时间:2022-12-30 理论教育 版权反馈
【摘要】:本节将对互文性理论作一简要梳理,侧重于狭义互文性的介绍及其在翻译研究的运用上。在文学领域,首先是对互文性理论本身的译介与评述,其次是利用互文性这一文艺理论,对文学作品进行互文解读。近年来,互文性理论同样引起翻译学界的重视,作为一个新的维度进行翻译研究。
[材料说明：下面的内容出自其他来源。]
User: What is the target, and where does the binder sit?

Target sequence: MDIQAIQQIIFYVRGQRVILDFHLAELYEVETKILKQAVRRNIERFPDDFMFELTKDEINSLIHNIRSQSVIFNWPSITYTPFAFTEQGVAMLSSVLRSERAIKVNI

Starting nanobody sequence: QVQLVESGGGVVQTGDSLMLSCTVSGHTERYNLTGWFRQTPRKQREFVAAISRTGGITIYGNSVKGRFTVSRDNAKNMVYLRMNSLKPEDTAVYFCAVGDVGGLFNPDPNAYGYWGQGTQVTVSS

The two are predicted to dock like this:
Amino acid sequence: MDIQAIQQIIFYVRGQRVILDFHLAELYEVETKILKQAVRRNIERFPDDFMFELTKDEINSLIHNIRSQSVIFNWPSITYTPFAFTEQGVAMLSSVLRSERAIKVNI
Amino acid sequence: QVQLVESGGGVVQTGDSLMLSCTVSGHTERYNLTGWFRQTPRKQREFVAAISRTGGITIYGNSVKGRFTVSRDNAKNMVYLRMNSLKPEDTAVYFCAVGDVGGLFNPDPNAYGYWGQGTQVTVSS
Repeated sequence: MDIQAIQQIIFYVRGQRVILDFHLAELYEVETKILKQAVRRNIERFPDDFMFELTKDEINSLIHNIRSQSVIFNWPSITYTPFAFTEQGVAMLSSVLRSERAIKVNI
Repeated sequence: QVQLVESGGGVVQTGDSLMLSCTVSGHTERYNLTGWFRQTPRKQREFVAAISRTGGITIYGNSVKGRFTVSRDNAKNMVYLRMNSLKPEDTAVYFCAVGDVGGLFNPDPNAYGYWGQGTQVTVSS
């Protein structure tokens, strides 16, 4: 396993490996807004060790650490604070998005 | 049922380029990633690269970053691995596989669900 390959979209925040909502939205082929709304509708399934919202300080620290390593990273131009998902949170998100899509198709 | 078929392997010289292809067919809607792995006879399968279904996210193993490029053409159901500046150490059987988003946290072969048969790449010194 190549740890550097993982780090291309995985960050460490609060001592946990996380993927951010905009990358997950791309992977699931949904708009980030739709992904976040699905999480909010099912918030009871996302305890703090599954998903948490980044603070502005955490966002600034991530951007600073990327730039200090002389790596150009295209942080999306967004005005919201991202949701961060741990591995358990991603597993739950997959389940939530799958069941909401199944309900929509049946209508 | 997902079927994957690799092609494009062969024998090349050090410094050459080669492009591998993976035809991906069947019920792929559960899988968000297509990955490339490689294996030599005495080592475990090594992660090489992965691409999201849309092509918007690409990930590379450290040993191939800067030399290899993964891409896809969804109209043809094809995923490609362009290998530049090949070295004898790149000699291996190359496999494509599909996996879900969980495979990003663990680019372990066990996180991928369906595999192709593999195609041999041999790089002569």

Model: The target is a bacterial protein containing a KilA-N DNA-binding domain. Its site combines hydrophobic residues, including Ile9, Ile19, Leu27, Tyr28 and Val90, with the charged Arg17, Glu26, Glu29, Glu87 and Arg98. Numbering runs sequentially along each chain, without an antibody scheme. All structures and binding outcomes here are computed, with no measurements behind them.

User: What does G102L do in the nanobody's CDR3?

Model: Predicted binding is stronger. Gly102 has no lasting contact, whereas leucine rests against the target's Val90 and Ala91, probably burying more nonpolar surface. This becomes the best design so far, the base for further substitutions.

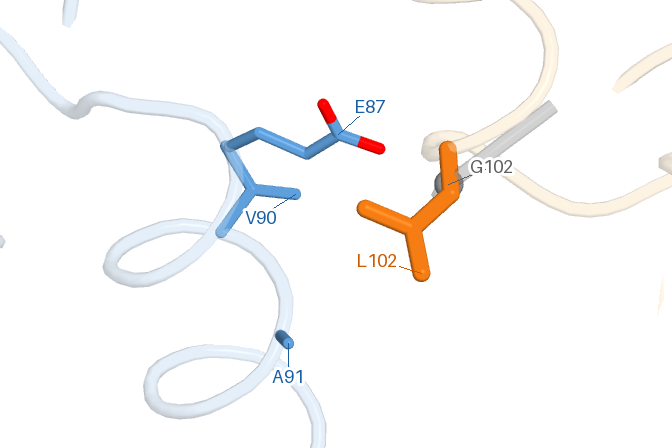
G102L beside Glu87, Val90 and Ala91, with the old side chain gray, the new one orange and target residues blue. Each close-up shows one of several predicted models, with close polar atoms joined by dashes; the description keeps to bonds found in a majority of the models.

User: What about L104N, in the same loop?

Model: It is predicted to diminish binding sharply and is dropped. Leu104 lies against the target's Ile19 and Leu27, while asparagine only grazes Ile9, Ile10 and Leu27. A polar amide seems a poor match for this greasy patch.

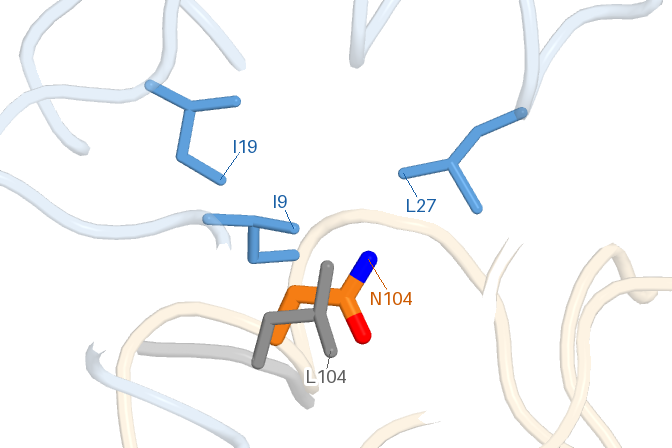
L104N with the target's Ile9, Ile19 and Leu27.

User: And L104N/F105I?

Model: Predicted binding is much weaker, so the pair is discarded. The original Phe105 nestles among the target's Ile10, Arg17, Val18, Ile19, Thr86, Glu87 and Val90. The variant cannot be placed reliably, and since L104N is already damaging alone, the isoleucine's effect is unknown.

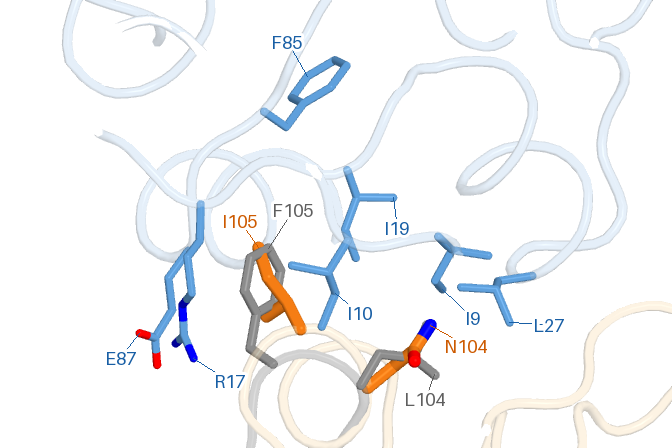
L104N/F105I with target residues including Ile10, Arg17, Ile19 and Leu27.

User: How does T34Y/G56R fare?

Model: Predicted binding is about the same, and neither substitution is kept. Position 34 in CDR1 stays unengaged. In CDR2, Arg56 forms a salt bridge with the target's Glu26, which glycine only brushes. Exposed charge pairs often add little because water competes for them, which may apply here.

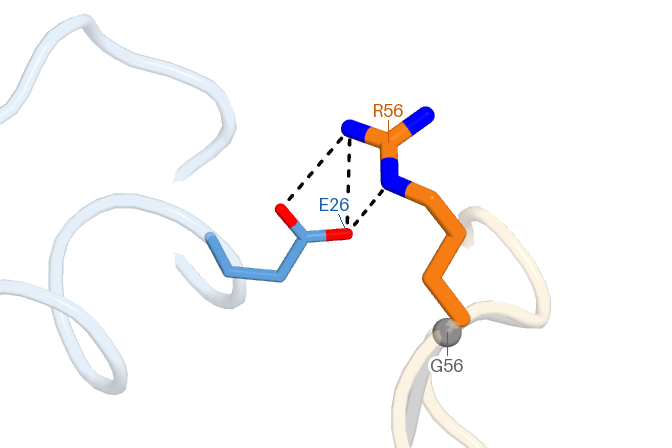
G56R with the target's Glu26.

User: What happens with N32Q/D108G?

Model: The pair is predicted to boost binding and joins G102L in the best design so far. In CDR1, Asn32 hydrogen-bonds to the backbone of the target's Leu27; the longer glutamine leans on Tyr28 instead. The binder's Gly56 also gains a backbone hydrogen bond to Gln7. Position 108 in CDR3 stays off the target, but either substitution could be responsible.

那么,狭义互文性,主要是费尔克劳的互文性理论,用以分析和探讨原文文本中的互文现象以及三个译本的体现情况较为合适。

自从法国符号学家朱利娅·克里斯蒂娃正式提出互文性的概念之后,具有不同学术和思想背景的学者从不同的角度对这一理论概念进行阐释,使互文性从语言学概念转变为文学概念,进而又被引入翻译领域。互文性的概念内涵也在不断演变,从广义过渡到狭义。虽然不同学者对互文性的概念界定不一,但都离不开对文本之间的研究。本节将对互文性理论作一简要梳理,侧重于狭义互文性的介绍及其在翻译研究的运用上。

一、互文性概述:一个不定的概念

“互文性”(intertexuality)也译作“文本间性”、“文本互涉”或“文本互指性”,这一术语是由法国符号学家朱利娅·克里斯蒂娃(Kristeva)于20世纪60年代最先提出。她是在分析俄国文论家巴赫金的复调小说和文学狂化话语的基础上,提出“互文性”的概念和定义:

“横向轴(作者—读者)和纵向轴(文本—背景)重合后揭示这样一个事实:一个词(或一篇文本)是另一些词(或文本)的再现,我们从中至少可以读到另一个词(或一篇文本)。”(萨莫瓦约,2003:4)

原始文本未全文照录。